BRIEF
Report every line below that has the string "predictions" in it.

*** Opening TASK INPUT ***

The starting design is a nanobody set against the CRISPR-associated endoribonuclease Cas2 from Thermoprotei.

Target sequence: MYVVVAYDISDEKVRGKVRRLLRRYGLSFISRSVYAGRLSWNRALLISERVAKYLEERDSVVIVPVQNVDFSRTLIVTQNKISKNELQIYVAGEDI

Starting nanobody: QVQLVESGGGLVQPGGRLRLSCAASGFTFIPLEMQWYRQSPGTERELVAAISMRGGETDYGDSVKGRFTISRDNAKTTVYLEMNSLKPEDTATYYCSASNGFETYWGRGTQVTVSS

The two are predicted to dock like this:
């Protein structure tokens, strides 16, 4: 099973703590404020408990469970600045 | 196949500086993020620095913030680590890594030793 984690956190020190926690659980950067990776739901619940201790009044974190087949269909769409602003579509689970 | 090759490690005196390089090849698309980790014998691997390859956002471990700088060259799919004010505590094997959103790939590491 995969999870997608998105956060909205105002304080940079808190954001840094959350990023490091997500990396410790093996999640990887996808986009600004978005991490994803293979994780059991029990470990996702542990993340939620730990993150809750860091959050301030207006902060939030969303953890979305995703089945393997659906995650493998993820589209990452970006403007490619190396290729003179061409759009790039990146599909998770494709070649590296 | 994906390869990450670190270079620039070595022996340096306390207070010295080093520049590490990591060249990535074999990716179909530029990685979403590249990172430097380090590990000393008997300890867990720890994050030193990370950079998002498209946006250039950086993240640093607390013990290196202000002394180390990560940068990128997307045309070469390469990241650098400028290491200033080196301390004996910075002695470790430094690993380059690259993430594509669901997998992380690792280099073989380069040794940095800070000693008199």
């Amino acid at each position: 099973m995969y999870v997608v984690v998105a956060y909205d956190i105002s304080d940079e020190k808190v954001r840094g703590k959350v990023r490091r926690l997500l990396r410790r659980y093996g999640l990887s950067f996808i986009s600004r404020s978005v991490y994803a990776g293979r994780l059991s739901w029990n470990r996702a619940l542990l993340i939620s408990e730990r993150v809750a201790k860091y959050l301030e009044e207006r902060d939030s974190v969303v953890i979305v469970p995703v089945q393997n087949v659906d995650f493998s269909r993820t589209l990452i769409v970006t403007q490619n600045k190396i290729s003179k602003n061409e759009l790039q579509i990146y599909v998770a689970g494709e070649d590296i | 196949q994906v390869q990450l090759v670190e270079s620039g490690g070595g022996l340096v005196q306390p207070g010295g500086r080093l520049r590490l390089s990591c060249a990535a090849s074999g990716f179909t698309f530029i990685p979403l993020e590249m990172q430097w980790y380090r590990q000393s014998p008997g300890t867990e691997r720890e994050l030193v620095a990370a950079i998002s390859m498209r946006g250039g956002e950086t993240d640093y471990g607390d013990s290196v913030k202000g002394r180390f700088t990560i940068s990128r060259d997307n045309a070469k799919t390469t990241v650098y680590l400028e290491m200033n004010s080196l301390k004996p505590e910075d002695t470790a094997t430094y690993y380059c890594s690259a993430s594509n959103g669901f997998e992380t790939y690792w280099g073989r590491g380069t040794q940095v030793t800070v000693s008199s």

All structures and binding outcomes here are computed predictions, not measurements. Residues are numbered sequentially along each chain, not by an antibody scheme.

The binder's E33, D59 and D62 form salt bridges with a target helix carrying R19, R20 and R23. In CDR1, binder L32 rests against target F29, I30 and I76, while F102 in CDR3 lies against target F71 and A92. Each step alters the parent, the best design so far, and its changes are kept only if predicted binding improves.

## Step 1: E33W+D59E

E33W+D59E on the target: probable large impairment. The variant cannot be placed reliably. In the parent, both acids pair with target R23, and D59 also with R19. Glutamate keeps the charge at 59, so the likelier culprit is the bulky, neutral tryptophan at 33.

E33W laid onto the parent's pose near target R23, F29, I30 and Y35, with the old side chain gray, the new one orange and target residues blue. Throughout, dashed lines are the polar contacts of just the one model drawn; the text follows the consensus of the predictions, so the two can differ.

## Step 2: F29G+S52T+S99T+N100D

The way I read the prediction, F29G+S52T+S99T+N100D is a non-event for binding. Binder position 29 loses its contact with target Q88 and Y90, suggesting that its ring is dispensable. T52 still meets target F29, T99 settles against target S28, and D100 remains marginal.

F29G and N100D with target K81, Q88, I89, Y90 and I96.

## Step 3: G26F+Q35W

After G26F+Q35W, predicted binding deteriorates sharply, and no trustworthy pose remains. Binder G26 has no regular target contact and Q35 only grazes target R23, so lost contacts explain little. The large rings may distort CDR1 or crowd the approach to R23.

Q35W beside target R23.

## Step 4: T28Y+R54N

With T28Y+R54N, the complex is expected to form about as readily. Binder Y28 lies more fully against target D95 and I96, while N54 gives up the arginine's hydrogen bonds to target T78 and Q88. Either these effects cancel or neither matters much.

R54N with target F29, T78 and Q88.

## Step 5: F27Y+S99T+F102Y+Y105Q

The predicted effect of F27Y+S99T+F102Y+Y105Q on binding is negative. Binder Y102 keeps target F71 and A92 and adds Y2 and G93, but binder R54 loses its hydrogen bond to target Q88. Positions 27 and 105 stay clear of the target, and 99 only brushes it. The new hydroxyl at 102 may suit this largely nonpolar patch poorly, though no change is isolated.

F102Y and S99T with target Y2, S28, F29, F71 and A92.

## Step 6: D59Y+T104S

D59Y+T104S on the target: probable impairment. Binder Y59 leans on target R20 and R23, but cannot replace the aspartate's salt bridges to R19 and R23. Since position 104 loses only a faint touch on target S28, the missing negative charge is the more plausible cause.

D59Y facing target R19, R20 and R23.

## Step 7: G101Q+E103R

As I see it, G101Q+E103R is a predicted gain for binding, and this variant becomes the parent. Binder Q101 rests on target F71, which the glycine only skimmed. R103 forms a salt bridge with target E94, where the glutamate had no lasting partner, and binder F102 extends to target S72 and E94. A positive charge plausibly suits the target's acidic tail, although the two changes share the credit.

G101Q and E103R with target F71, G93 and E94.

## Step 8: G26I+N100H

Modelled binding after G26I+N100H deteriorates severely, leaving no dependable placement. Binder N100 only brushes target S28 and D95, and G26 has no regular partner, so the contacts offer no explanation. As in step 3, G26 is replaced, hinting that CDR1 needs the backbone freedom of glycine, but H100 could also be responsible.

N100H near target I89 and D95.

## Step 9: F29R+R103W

*** Closing TASK INPUT ***

ANSWER FOR THIS EXERCISE
All structures and binding outcomes here are computed predictions, not measurements. Residues are numbered sequentially along each chain, not by an antibody scheme.
E33W laid onto the parent's pose near target R23, F29, I30 and Y35, with the old side chain gray, the new one orange and target residues blue. Throughout, dashed lines are the polar contacts of just the one model drawn; the text follows the consensus of the predictions, so the two can differ.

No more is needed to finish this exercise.